Christopher's Diary: Secrets of Foxworth
- First edition (publ. Simon & Schuster)
- Author: V. C. Andrews
- Language: English
- Series: Dollanganger series spinoff
- Genre: Gothic horror Family saga
- Publisher: Simon & Schuster
- Publication date: 2014
- Publication place: United States
- Media type: Print
- Followed by: Christopher's Diary: Echoes of Dollanganger (2015)

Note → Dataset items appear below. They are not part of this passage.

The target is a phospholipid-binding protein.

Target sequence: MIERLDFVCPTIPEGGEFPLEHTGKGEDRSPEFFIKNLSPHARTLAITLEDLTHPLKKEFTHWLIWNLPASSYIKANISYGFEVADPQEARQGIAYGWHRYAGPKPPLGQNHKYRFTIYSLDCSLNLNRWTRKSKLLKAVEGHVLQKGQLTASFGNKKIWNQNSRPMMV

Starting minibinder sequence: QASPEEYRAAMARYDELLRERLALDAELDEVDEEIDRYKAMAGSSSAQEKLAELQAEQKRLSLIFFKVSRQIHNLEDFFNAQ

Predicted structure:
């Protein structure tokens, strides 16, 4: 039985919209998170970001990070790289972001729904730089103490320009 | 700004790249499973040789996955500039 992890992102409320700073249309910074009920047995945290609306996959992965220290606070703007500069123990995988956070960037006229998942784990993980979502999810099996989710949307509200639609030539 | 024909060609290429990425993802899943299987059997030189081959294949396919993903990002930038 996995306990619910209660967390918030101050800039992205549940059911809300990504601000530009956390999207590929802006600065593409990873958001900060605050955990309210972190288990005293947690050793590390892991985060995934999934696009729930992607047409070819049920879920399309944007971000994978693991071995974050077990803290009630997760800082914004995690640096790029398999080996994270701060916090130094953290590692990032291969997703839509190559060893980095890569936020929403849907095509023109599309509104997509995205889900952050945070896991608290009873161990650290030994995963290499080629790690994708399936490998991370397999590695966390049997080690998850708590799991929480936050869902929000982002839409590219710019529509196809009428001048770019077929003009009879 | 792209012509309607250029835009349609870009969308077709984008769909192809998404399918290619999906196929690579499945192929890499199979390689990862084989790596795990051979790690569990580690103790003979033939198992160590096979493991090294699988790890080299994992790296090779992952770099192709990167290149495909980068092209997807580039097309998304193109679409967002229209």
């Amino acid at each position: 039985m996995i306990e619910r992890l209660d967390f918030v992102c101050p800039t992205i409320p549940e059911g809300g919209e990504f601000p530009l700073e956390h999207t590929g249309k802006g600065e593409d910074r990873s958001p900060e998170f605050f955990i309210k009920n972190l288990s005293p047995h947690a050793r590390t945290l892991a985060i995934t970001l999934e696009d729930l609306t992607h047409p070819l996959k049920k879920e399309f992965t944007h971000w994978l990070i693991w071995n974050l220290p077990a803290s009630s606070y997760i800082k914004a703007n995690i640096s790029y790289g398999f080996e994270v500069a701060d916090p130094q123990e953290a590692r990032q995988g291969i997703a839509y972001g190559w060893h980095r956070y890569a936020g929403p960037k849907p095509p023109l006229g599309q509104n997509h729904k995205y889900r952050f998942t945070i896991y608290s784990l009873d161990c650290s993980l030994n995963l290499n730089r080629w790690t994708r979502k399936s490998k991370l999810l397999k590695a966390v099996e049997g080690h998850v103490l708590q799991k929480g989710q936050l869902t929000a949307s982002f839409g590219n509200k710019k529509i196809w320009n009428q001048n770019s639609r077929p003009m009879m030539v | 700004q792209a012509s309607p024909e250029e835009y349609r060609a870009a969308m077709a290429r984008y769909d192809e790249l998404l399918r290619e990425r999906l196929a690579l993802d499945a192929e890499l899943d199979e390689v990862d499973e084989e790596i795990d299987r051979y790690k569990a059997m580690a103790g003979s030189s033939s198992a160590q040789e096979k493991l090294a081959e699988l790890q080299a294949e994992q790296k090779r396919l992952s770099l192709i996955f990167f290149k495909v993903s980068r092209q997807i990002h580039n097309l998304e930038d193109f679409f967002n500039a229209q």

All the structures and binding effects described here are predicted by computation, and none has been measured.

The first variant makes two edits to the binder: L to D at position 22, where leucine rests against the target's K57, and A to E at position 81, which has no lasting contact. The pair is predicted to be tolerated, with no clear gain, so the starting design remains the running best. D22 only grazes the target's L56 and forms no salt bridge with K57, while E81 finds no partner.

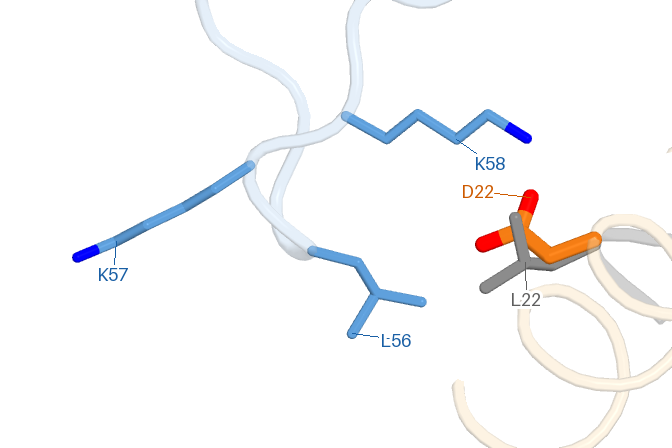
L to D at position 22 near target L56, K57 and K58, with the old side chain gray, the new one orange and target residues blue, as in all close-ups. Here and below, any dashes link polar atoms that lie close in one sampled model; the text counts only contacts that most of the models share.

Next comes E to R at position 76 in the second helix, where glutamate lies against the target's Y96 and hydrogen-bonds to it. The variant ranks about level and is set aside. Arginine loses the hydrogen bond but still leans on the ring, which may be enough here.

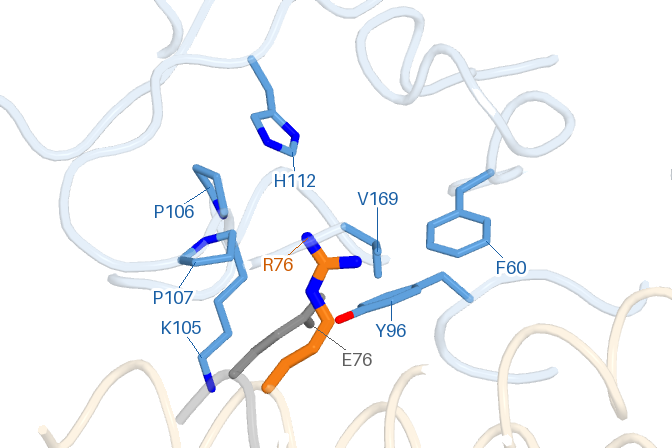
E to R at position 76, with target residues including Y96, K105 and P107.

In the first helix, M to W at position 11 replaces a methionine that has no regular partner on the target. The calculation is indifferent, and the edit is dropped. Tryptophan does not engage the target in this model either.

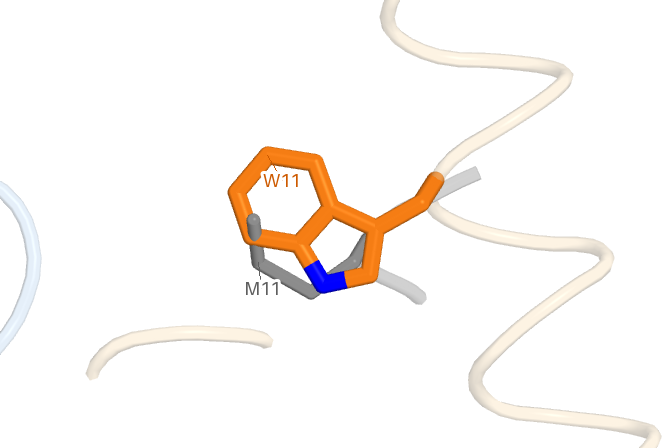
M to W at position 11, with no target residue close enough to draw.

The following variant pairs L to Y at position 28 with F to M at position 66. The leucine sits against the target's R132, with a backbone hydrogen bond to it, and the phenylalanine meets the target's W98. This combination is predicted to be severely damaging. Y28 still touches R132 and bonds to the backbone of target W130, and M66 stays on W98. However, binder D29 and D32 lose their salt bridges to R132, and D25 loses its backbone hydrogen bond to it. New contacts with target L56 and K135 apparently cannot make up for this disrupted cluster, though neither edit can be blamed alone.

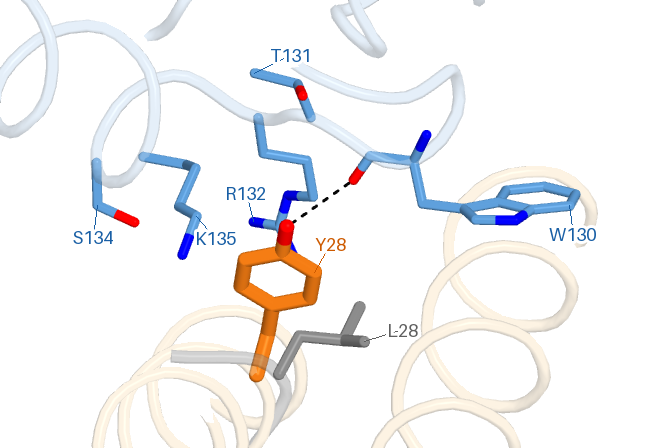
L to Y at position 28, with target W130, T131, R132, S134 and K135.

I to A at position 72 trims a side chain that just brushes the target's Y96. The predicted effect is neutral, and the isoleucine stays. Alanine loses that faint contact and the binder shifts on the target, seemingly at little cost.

= Christopher's Diary: Secrets of Foxworth =

2014 Gothic novel by V.C. Andrews

Christopher's Diary: Secrets of Foxworth is a 2014 American Gothic novel based on the writings of V.C. Andrews' Dollanganger saga. It is a spin-off to the Dollanganger saga and records the events of the first book Flowers in the Attic from the perspective of Christopher Dollanganger in details that were not mentioned in the first book.

==Synopsis==
Christopher Dollanganger was fourteen when he and his younger siblings—Cathy and twins Cory and Carrie—were locked away in the attic of Foxworth Hall, prisoners of their mother's greedy inheritance scheme.

For three long years he kept hope alive for the sake of the others. But the shocking truth about how their ordeal affected him was always kept hidden—until now.

Kristen Masterwood is thrilled when her father's construction company is hired to inspect the Foxworth property for a prospective buyer. The once-grand Southern mansion still sparks legends and half-truths about the four innocent Dollanganger children—and holds a special fascination for Kristin, who was too young when her mother died to learn much about her distant blood tie to the notorious family. Accompanying her dad to the "forbidden territory," Kristin rescues a leather-bound book found in the rubble, its yellowed pages filled with the neat script of Christopher Dollanganger himself. And as she devours his shattering account of temptation, heartache, courage, and betrayal, her obsession with the doomed boy crosses a dangerous line...

==Sequels==
The book is directly succeeded by Christopher's Diary: Echoes of Dollanganger.